Олег.Самое заветное и сокровенное — это, естественно, задержка при выходе из кипарисовой аллеи на освещенную площадку.
В Алькином дневнике остался ее ответ: «Почему ты думаешь, что мы не увидимся? Мы должны встретиться, мы обязательно встретимся».
Зримые строчки стали расплывчаты, она очнулась и посмотрела в окно: Алик сжался, опустив голову. Она ждала когда же он снова посмотрит на свой цветок, решила, что «зев» засушит в артековском дневнике, рядом со стихами. В чемодане, кроме дневника, покоились и другие драгоценности: диплом и снимок у знамени, еще слетовский спецвыпуск «Пионерской правды». Он вышел к отъезду, как по заказу, пятого числа; первую страницу газеты расчлени десять квадратов, в одном из них поместили двустишие: «Кто сдружился в Артеке, тот сдружился навеки», в других — фотоснимки, а в последнем — ее заставку, хороводную игру. И еще три рисунка дали в конце номера. Взяла с собою: и большой рулон, двенадцать плакатов, оставшихся под конец бесхозными в пресс-центре.
Она своего дождалась: Алька опомнился, вскинул голову, увидел «зев» и тут же отвернулся, уставился на Аю-Даг.
«Икарус» покатил, обогнул поверху незастроенную впадину, миновал стадион, за ним «плато рыданий и стенаний», повернул на развилке и, рыча, яростно понесся в гору. Гарь от ревущих выхлопов голубоватой завесью всклубилась позади и задернула шоссе, море зелени, корпуса, горбатую скалищу.
И еще — детство.
XI
Иллюминатор, казалось, вот-вот накалится от лучей, быстро набиравших силу. Соблазн причалить к феерическому зрелищу был неодолим, оно притягивало магнитом. Гречко искоса посмотрел за борт, но тут же легонько отвел от себя выпуклый обод иллюминатора. Он поборол искушение, зажмурился, чтобы не залюбоваться космической зарей. Огромная полусфера Земли уже появилась из бездонного мрака и, плавно вращаясь, отсвечивала шелковистыми оттенками оранжево-голубой гаммы. Бортинженер попытался представить за кривизной радужной яркости незримую крупицу, родной дом с его антеннами. Над ними никогда не струятся неземные переливы красок. Там, за терминатором, над обжитой, но немыслимо далекой улицей, давным-давно уже сгустился завьюженный тягучий вечер. Вызвать воображением столичный уголок ему, увы, не удалось. Едва смежились веки, как ориентация в пространстве исчезла, и глаза пришлось раскрыть без промедления.

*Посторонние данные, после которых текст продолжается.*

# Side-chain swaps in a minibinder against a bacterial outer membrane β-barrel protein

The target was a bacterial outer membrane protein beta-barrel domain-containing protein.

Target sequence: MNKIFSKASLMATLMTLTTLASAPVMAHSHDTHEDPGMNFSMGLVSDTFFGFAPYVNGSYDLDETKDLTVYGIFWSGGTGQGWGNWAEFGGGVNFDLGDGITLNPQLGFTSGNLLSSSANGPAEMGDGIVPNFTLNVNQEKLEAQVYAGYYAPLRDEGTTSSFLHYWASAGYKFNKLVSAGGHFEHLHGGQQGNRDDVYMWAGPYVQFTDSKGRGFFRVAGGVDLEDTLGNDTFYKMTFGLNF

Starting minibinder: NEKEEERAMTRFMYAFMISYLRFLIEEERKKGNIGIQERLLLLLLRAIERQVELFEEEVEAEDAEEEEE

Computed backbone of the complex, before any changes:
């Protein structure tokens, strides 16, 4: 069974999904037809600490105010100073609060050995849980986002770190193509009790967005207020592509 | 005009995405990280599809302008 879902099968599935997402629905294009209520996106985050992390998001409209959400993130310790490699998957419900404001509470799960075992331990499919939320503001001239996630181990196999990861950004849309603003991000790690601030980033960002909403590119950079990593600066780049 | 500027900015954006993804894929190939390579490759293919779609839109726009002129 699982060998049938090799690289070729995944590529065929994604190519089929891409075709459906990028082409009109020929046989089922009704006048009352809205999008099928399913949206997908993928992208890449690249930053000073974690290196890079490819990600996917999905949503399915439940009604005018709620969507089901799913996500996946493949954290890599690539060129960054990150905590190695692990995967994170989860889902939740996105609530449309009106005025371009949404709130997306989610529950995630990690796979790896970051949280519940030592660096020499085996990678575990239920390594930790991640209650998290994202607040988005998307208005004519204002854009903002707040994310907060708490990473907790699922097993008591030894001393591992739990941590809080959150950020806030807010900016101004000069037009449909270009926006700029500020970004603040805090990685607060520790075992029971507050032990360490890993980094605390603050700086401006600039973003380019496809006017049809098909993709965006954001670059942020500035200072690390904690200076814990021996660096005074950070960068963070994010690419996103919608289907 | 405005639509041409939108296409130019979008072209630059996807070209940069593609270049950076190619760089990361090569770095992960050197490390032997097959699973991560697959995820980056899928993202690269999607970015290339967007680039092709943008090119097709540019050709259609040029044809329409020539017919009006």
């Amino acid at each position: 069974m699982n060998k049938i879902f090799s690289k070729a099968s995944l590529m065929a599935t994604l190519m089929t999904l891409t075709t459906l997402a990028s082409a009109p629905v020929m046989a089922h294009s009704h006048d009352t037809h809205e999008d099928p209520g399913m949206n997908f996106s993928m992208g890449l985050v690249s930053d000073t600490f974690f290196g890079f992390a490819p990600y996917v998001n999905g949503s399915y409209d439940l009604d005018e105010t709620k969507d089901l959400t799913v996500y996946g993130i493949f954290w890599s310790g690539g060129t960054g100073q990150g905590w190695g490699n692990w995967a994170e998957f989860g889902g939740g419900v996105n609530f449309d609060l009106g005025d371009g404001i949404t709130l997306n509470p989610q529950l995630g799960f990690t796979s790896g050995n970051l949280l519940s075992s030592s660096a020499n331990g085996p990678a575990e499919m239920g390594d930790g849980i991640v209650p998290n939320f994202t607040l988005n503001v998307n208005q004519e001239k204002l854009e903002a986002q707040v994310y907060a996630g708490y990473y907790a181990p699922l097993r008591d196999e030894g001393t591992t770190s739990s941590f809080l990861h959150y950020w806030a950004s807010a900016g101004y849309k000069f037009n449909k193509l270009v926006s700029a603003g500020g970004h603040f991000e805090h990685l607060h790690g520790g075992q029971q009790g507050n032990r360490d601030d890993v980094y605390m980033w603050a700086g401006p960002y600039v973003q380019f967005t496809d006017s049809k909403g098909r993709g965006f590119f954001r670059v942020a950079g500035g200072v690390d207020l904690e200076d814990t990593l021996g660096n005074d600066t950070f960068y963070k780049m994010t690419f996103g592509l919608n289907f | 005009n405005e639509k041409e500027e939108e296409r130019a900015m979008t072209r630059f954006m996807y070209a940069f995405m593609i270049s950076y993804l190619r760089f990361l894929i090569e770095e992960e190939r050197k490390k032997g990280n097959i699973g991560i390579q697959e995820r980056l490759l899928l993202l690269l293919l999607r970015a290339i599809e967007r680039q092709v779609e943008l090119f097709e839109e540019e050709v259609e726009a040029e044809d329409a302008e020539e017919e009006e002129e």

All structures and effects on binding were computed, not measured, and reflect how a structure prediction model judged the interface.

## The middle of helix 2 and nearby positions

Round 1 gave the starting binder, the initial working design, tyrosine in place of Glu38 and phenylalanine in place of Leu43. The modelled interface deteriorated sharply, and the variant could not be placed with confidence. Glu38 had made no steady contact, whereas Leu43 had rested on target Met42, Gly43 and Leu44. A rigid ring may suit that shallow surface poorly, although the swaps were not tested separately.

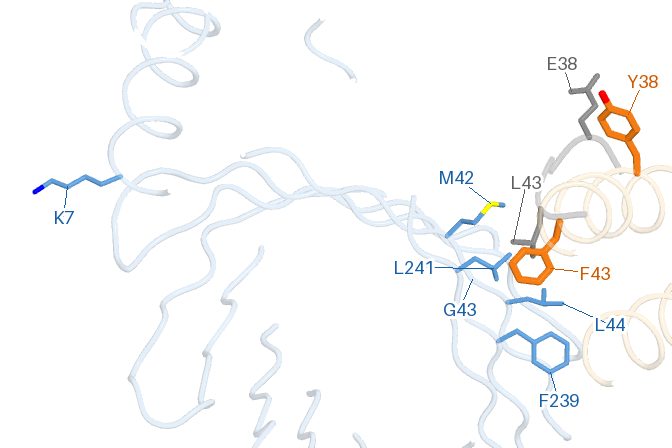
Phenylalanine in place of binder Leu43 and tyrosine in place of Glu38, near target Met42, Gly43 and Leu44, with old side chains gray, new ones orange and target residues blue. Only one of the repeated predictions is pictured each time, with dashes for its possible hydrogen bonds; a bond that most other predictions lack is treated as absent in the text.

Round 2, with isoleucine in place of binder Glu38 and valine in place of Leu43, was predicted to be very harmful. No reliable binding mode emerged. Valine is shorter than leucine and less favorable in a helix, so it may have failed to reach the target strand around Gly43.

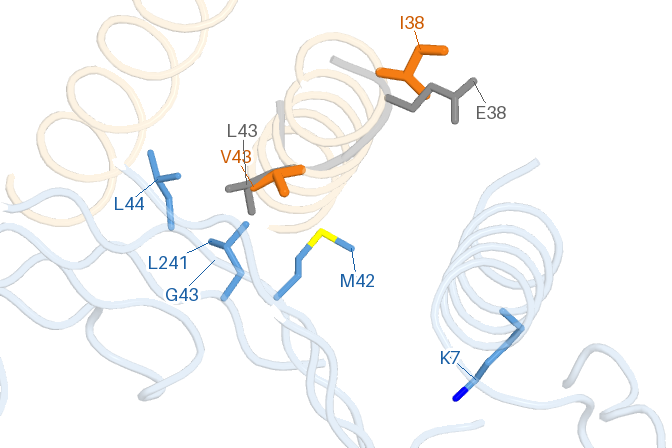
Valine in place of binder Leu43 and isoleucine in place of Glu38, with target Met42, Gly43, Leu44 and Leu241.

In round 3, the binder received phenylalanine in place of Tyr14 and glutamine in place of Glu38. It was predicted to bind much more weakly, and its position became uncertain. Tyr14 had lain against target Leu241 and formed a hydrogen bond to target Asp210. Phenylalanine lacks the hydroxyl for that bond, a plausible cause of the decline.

Слабо отторгнутый диск иллюминатора мячом скользнул бортинженеру под ноги, и свет перестал слепить. Уплывая прочь, Гречко хоть и мельком, но успел засечь на фоне восходящего солнца слабо различимые ступеньки. Все те же… Парадокс явления вновь уколол сознание наподобие занозы. Аксиома: потоки воздуха над Землей циркулируют мощно, беспрерывно. А космос неожиданно показал: атмосферный бассейн планеты сохраняет вместе с тем и некую постоянную «этажность», он хоть и малозаметно, но рассечен по горизонталям. Инертность неведомых полосок не могла не удивить. Любопытная странность: он, тридцать четвертый космонавт, отметил ее первым. Для себя, сверхпланово. Как знать, эти акварельные полоски, замеченные вечером, дня три назад, — не дадут ли они со временем основу для наиболее совершенных методов изучения стратосферы? Или перемен погоды?

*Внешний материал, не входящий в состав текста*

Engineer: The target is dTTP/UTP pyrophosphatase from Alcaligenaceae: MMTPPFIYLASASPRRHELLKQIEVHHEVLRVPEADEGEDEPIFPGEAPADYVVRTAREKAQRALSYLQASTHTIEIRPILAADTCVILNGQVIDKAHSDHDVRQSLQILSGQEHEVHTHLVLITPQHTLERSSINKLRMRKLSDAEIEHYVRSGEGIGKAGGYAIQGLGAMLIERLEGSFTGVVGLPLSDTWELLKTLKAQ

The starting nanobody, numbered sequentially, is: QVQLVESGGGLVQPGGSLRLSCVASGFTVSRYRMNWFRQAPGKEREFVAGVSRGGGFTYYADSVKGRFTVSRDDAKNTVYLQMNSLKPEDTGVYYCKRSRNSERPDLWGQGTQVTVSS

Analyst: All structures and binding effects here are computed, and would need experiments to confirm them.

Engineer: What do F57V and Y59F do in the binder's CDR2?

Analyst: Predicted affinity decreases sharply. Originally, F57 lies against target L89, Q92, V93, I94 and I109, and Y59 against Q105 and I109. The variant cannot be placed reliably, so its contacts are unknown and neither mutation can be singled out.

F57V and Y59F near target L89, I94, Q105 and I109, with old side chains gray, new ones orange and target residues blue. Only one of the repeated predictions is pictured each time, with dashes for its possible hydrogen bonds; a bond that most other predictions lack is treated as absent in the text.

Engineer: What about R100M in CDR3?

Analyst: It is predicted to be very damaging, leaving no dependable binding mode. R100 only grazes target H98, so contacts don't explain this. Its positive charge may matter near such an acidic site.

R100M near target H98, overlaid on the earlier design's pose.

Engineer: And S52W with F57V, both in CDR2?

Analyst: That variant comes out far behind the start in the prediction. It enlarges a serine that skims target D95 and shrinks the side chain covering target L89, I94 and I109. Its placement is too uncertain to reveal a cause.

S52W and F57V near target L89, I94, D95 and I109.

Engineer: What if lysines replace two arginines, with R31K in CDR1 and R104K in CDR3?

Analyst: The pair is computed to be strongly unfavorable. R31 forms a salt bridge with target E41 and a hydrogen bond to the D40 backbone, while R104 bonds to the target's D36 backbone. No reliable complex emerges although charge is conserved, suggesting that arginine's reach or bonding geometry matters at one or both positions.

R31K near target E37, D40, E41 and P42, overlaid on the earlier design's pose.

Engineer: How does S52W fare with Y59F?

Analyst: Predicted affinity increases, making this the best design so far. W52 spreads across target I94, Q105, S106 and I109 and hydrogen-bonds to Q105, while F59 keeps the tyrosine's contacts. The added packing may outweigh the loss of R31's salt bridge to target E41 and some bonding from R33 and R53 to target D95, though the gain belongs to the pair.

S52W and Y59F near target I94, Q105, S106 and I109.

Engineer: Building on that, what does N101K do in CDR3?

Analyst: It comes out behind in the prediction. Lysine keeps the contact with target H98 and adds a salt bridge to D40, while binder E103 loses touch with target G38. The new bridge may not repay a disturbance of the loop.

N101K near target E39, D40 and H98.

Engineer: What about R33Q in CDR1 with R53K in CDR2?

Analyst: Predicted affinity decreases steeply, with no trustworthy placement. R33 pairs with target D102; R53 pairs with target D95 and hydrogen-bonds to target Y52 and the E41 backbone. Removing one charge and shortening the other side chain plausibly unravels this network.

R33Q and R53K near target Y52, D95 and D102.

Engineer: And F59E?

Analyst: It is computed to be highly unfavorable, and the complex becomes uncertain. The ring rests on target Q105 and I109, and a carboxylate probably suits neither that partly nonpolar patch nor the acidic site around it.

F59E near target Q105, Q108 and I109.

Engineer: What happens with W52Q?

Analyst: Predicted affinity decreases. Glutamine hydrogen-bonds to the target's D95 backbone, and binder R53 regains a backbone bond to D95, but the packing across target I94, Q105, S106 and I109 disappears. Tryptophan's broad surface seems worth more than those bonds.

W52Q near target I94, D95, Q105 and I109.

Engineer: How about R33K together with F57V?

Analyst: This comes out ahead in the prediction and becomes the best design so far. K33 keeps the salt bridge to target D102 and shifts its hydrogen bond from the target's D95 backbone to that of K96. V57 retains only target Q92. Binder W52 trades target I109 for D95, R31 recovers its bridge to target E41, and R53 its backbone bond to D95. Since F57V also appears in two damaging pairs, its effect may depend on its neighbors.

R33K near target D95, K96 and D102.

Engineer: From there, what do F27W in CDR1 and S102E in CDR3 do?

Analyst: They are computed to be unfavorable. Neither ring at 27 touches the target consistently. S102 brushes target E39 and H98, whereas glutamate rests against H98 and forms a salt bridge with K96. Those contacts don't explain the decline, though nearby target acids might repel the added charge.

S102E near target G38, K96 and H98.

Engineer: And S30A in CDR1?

— Жора, — подавил птичье перещелкиванье приборов басовитый баритон Губарева, — хорошо бы еще раз проверить «Каскад»… если найдешь время…

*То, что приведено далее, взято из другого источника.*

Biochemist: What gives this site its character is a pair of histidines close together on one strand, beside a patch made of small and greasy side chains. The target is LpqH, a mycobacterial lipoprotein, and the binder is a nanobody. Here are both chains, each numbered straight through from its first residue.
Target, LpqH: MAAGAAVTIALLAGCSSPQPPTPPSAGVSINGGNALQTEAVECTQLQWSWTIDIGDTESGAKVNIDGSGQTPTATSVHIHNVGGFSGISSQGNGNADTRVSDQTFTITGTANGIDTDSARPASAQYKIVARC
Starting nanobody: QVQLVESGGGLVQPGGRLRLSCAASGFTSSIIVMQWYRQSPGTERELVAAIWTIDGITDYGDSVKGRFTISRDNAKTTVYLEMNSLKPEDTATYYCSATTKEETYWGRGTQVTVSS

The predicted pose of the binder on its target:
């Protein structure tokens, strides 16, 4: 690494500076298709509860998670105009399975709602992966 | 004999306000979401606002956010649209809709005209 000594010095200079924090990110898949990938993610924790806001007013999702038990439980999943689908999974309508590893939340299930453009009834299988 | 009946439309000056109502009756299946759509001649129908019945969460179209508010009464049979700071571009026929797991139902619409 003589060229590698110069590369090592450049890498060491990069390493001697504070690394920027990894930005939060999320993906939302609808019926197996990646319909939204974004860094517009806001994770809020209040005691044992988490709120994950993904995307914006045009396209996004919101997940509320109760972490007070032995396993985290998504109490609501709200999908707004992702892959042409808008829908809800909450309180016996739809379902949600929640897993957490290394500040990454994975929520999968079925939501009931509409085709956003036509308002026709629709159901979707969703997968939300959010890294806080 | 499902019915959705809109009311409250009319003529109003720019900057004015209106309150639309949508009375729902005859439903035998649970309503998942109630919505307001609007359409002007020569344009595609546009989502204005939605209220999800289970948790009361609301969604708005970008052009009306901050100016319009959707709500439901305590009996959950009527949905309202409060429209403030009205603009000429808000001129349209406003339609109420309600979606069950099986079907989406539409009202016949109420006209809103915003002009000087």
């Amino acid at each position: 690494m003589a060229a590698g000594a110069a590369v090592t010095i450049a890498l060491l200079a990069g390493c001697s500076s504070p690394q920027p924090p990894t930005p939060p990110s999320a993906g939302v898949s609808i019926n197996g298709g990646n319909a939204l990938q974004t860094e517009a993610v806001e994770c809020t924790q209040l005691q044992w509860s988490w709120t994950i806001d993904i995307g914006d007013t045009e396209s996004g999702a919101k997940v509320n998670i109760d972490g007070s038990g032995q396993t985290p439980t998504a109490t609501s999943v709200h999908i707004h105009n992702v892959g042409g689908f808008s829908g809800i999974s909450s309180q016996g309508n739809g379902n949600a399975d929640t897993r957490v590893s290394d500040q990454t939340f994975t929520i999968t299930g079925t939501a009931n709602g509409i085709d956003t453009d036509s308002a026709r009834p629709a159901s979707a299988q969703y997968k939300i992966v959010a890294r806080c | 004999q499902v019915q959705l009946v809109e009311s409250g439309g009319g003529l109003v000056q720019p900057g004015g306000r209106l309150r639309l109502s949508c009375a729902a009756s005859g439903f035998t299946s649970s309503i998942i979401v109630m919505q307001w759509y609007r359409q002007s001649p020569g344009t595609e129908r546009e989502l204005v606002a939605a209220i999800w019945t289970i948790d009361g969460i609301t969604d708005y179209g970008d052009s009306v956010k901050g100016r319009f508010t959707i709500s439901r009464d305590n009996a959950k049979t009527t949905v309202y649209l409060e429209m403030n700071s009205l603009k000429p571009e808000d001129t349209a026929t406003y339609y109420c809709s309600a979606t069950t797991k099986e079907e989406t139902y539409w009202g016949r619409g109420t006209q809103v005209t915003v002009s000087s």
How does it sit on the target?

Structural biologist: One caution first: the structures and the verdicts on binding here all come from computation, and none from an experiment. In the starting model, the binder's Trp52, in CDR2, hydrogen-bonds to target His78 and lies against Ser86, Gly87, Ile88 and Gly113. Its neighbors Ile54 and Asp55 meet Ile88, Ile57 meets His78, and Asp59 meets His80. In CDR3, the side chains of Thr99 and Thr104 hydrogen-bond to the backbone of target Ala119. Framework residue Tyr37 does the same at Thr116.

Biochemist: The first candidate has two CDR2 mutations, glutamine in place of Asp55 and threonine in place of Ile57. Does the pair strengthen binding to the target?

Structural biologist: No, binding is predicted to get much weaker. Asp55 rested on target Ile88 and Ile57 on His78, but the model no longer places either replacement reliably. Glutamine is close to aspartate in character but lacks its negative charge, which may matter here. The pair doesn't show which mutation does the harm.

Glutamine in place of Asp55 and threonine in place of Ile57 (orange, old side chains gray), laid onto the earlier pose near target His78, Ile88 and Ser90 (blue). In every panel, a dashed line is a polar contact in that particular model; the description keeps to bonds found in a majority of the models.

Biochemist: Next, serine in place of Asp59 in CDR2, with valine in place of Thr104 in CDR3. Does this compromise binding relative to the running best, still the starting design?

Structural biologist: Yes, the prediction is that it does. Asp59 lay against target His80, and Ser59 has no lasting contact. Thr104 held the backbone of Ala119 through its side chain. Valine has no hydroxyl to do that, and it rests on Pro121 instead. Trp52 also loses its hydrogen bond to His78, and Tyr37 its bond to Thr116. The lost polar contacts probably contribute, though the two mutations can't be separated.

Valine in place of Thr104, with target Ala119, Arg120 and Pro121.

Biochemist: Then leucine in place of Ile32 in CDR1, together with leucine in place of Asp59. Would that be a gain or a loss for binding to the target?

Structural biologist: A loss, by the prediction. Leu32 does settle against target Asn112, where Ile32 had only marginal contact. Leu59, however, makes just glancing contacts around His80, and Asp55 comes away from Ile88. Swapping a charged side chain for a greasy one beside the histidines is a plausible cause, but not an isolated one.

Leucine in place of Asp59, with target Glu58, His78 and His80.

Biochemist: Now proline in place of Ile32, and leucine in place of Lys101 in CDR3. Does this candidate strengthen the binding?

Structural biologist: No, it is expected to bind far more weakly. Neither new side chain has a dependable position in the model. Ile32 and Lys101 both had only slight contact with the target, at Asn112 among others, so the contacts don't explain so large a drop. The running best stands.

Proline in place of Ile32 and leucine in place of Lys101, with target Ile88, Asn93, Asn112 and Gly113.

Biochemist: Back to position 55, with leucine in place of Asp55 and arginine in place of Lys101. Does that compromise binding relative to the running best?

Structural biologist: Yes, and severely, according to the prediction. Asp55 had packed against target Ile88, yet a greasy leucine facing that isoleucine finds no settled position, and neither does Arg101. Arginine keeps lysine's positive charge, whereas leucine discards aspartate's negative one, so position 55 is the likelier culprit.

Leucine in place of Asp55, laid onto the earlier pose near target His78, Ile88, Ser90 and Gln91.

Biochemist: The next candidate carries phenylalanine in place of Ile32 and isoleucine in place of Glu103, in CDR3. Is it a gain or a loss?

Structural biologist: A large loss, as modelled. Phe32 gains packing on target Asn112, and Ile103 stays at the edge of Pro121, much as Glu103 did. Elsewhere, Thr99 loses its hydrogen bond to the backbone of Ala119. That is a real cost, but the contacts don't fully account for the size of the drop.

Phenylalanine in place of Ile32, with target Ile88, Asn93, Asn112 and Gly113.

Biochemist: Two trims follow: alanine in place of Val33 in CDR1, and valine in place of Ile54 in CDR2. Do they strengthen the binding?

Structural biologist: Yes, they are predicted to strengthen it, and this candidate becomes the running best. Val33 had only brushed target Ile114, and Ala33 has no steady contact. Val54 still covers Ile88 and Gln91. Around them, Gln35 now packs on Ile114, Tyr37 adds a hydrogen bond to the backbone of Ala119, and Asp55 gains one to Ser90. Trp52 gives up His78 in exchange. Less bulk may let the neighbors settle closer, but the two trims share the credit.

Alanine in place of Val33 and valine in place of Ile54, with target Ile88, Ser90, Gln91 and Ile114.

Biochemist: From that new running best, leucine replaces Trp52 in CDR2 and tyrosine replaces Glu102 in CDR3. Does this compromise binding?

Голос доносился снизу. Гречко кивнул головой, не обернувшись. Они с Алексеем понимали друг друга с полуслова, даже молча. Бортинженера и командира экипажа станции «Салют-4» сдружало многое. Оба были ровесниками, оба тяжко перенесли в детстве фашистское нашествие, оба впервые обживали сообща и орбитальную станцию, и космос. Первый полет, фантастика!.. В последние годы они с головой уходили в совместные тренировки, в изучение множества премудростей. Теперь системы и приборы «Салюта» дружно и щедро трудятся у них почти на сотню научных направлений. Не шутка! Одоление космоса стало для обоих делом жизни, основой согласного общения. Губарев свои командирские тяготы нес достойно, черновой работы искал, а не чурался, и субординация в общем-то соблюдалась лишь в том, что на связь с ЦУПом[3] командир выходил первым.